# Your assignment
Pictures must be dropped from the copy of the entries below; all else is returned exactly.

# Input material

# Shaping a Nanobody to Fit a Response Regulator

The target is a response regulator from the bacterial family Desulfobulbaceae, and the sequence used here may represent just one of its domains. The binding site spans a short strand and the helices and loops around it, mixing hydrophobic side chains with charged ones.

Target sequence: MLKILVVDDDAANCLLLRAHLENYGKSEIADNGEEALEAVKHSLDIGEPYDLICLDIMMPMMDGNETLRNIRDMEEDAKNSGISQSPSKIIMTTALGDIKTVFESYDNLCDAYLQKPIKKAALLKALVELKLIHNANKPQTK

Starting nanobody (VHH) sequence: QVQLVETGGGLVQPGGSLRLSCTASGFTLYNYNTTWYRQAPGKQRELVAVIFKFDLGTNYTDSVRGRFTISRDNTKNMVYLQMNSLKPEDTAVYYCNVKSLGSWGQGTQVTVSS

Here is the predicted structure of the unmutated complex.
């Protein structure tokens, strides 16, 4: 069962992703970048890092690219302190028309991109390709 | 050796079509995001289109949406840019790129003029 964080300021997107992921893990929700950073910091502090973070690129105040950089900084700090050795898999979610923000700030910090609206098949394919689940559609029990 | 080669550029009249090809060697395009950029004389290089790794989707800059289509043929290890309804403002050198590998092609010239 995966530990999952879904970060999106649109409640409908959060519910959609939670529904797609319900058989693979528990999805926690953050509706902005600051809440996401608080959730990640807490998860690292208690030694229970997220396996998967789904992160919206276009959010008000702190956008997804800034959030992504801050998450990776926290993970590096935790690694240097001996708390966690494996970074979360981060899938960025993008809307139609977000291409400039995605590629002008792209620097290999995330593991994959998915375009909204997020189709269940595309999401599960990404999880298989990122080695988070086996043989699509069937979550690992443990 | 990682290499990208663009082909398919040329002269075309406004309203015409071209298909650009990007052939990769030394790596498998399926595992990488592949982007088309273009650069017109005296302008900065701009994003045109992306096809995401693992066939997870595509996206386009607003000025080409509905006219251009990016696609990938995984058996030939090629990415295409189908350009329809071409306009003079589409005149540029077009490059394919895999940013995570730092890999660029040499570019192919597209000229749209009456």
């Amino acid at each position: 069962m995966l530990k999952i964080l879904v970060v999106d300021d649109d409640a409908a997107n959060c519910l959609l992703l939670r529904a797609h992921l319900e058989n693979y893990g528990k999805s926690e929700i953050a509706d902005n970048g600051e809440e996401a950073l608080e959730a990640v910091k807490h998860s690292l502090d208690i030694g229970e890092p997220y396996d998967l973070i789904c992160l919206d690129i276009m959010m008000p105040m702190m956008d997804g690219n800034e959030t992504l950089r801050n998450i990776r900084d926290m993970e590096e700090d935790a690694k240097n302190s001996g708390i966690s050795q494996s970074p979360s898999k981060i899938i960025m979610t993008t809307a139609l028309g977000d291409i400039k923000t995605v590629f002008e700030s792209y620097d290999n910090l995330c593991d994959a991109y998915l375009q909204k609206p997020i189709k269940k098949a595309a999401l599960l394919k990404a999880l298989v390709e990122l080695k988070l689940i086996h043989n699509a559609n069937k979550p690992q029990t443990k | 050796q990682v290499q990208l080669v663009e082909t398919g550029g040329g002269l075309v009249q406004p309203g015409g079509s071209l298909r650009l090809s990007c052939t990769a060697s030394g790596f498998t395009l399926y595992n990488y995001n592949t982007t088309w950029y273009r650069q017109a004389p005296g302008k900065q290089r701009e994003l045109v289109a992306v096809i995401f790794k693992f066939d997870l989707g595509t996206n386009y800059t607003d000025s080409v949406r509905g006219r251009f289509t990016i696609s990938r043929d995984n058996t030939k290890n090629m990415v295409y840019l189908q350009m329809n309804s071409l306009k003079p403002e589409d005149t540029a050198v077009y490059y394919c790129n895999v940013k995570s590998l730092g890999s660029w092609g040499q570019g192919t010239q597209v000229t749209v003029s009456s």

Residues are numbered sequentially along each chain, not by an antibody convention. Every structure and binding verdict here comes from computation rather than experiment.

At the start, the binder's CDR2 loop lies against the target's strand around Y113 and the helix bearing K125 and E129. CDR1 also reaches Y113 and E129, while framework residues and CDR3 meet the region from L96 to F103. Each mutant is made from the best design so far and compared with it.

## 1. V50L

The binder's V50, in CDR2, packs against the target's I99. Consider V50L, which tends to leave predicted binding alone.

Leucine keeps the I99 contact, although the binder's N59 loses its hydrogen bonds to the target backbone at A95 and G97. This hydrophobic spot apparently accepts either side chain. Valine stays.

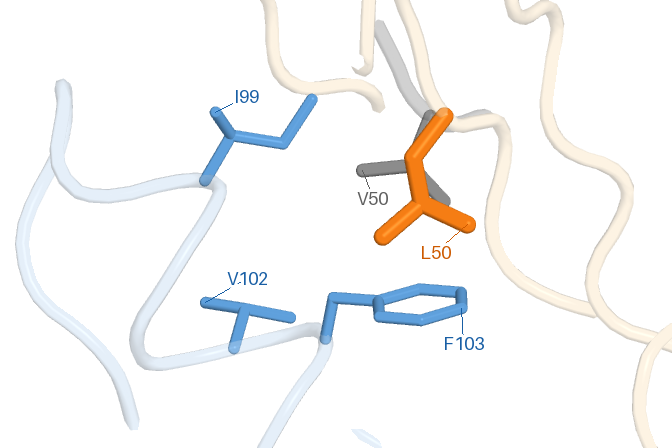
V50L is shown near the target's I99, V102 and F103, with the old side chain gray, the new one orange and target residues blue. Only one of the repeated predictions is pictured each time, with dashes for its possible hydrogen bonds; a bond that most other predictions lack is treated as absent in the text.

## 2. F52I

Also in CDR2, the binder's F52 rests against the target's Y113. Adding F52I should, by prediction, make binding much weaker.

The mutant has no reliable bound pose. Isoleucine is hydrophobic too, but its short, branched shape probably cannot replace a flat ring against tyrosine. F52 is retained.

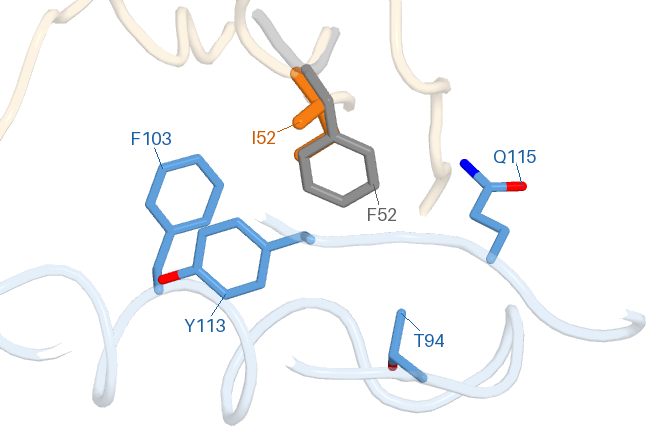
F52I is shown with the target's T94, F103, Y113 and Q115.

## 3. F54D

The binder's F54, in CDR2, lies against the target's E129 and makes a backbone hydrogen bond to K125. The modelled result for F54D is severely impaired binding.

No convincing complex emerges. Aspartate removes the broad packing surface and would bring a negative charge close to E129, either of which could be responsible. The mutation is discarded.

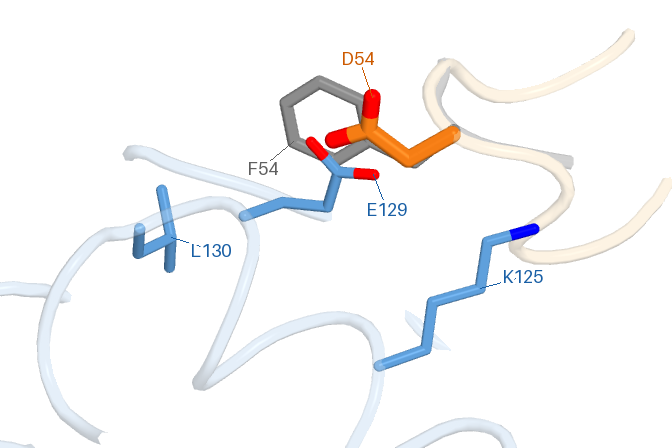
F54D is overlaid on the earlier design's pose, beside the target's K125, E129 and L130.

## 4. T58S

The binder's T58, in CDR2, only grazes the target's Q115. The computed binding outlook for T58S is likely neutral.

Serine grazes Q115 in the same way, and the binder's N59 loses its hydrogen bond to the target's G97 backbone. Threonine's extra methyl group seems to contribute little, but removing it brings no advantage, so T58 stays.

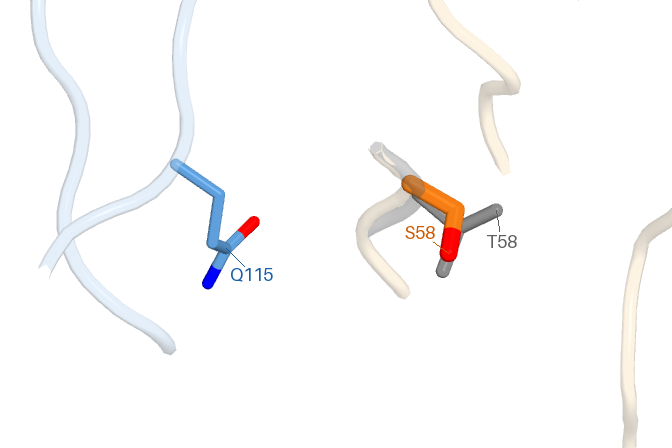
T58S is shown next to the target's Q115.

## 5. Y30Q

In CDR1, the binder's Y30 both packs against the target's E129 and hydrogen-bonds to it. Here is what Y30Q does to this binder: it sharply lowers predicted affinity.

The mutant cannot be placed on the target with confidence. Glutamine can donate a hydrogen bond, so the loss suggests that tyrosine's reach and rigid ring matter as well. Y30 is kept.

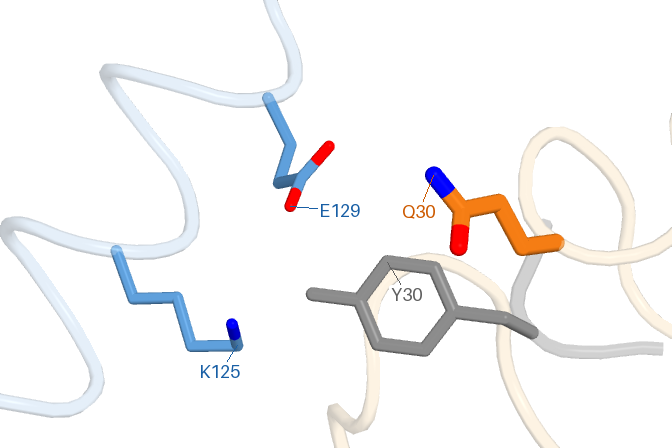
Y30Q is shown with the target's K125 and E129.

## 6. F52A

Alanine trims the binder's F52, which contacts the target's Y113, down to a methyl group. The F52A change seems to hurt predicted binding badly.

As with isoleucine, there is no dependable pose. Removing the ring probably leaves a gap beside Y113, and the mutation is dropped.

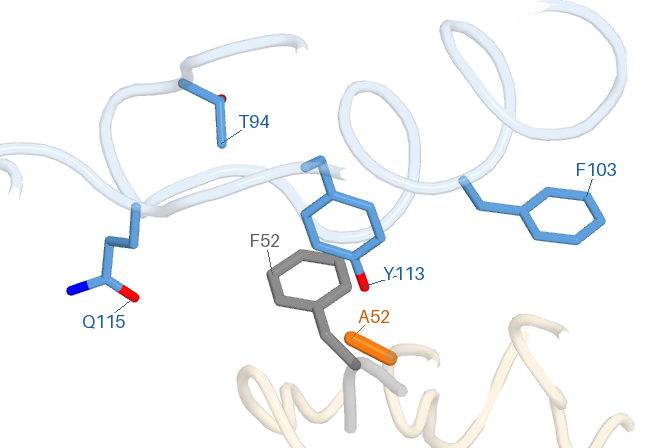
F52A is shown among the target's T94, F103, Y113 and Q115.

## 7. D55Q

# Output
# Shaping a Nanobody to Fit a Response Regulator

The target is a response regulator from the bacterial family Desulfobulbaceae, and the sequence used here may represent just one of its domains. The binding site spans a short strand and the helices and loops around it, mixing hydrophobic side chains with charged ones.

Target sequence: MLKILVVDDDAANCLLLRAHLENYGKSEIADNGEEALEAVKHSLDIGEPYDLICLDIMMPMMDGNETLRNIRDMEEDAKNSGISQSPSKIIMTTALGDIKTVFESYDNLCDAYLQKPIKKAALLKALVELKLIHNANKPQTK

Starting nanobody (VHH) sequence: QVQLVETGGGLVQPGGSLRLSCTASGFTLYNYNTTWYRQAPGKQRELVAVIFKFDLGTNYTDSVRGRFTISRDNTKNMVYLQMNSLKPEDTAVYYCNVKSLGSWGQGTQVTVSS

Here is the predicted structure of the unmutated complex.
């Protein structure tokens, strides 16, 4: 069962992703970048890092690219302190028309991109390709 | 050796079509995001289109949406840019790129003029 964080300021997107992921893990929700950073910091502090973070690129105040950089900084700090050795898999979610923000700030910090609206098949394919689940559609029990 | 080669550029009249090809060697395009950029004389290089790794989707800059289509043929290890309804403002050198590998092609010239 995966530990999952879904970060999106649109409640409908959060519910959609939670529904797609319900058989693979528990999805926690953050509706902005600051809440996401608080959730990640807490998860690292208690030694229970997220396996998967789904992160919206276009959010008000702190956008997804800034959030992504801050998450990776926290993970590096935790690694240097001996708390966690494996970074979360981060899938960025993008809307139609977000291409400039995605590629002008792209620097290999995330593991994959998915375009909204997020189709269940595309999401599960990404999880298989990122080695988070086996043989699509069937979550690992443990 | 990682290499990208663009082909398919040329002269075309406004309203015409071209298909650009990007052939990769030394790596498998399926595992990488592949982007088309273009650069017109005296302008900065701009994003045109992306096809995401693992066939997870595509996206386009607003000025080409509905006219251009990016696609990938995984058996030939090629990415295409189908350009329809071409306009003079589409005149540029077009490059394919895999940013995570730092890999660029040499570019192919597209000229749209009456």
């Amino acid at each position: 069962m995966l530990k999952i964080l879904v970060v999106d300021d649109d409640a409908a997107n959060c519910l959609l992703l939670r529904a797609h992921l319900e058989n693979y893990g528990k999805s926690e929700i953050a509706d902005n970048g600051e809440e996401a950073l608080e959730a990640v910091k807490h998860s690292l502090d208690i030694g229970e890092p997220y396996d998967l973070i789904c992160l919206d690129i276009m959010m008000p105040m702190m956008d997804g690219n800034e959030t992504l950089r801050n998450i990776r900084d926290m993970e590096e700090d935790a690694k240097n302190s001996g708390i966690s050795q494996s970074p979360s898999k981060i899938i960025m979610t993008t809307a139609l028309g977000d291409i400039k923000t995605v590629f002008e700030s792209y620097d290999n910090l995330c593991d994959a991109y998915l375009q909204k609206p997020i189709k269940k098949a595309a999401l599960l394919k990404a999880l298989v390709e990122l080695k988070l689940i086996h043989n699509a559609n069937k979550p690992q029990t443990k | 050796q990682v290499q990208l080669v663009e082909t398919g550029g040329g002269l075309v009249q406004p309203g015409g079509s071209l298909r650009l090809s990007c052939t990769a060697s030394g790596f498998t395009l399926y595992n990488y995001n592949t982007t088309w950029y273009r650069q017109a004389p005296g302008k900065q290089r701009e994003l045109v289109a992306v096809i995401f790794k693992f066939d997870l989707g595509t996206n386009y800059t607003d000025s080409v949406r509905g006219r251009f289509t990016i696609s990938r043929d995984n058996t030939k290890n090629m990415v295409y840019l189908q350009m329809n309804s071409l306009k003079p403002e589409d005149t540029a050198v077009y490059y394919c790129n895999v940013k995570s590998l730092g890999s660029w092609g040499q570019g192919t010239q597209v000229t749209v003029s009456s």

Residues are numbered sequentially along each chain, not by an antibody convention. Every structure and binding verdict here comes from computation rather than experiment.

At the start, the binder's CDR2 loop lies against the target's strand around Y113 and the helix bearing K125 and E129. CDR1 also reaches Y113 and E129, while framework residues and CDR3 meet the region from L96 to F103. Each mutant is made from the best design so far and compared with it.

## 1. V50L

The binder's V50, in CDR2, packs against the target's I99. Consider V50L, which tends to leave predicted binding alone.

Leucine keeps the I99 contact, although the binder's N59 loses its hydrogen bonds to the target backbone at A95 and G97. This hydrophobic spot apparently accepts either side chain. Valine stays.

V50L is shown near the target's I99, V102 and F103, with the old side chain gray, the new one orange and target residues blue. Only one of the repeated predictions is pictured each time, with dashes for its possible hydrogen bonds; a bond that most other predictions lack is treated as absent in the text.

## 2. F52I

Also in CDR2, the binder's F52 rests against the target's Y113. Adding F52I should, by prediction, make binding much weaker.

The mutant has no reliable bound pose. Isoleucine is hydrophobic too, but its short, branched shape probably cannot replace a flat ring against tyrosine. F52 is retained.

F52I is shown with the target's T94, F103, Y113 and Q115.

## 3. F54D

The binder's F54, in CDR2, lies against the target's E129 and makes a backbone hydrogen bond to K125. The modelled result for F54D is severely impaired binding.

No convincing complex emerges. Aspartate removes the broad packing surface and would bring a negative charge close to E129, either of which could be responsible. The mutation is discarded.

F54D is overlaid on the earlier design's pose, beside the target's K125, E129 and L130.

## 4. T58S

The binder's T58, in CDR2, only grazes the target's Q115. The computed binding outlook for T58S is likely neutral.

Serine grazes Q115 in the same way, and the binder's N59 loses its hydrogen bond to the target's G97 backbone. Threonine's extra methyl group seems to contribute little, but removing it brings no advantage, so T58 stays.

T58S is shown next to the target's Q115.

## 5. Y30Q

In CDR1, the binder's Y30 both packs against the target's E129 and hydrogen-bonds to it. Here is what Y30Q does to this binder: it sharply lowers predicted affinity.

The mutant cannot be placed on the target with confidence. Glutamine can donate a hydrogen bond, so the loss suggests that tyrosine's reach and rigid ring matter as well. Y30 is kept.

Y30Q is shown with the target's K125 and E129.

## 6. F52A

Alanine trims the binder's F52, which contacts the target's Y113, down to a methyl group. The F52A change seems to hurt predicted binding badly.

As with isoleucine, there is no dependable pose. Removing the ring probably leaves a gap beside Y113, and the mutation is dropped.

F52A is shown among the target's T94, F103, Y113 and Q115.

## 7. D55Q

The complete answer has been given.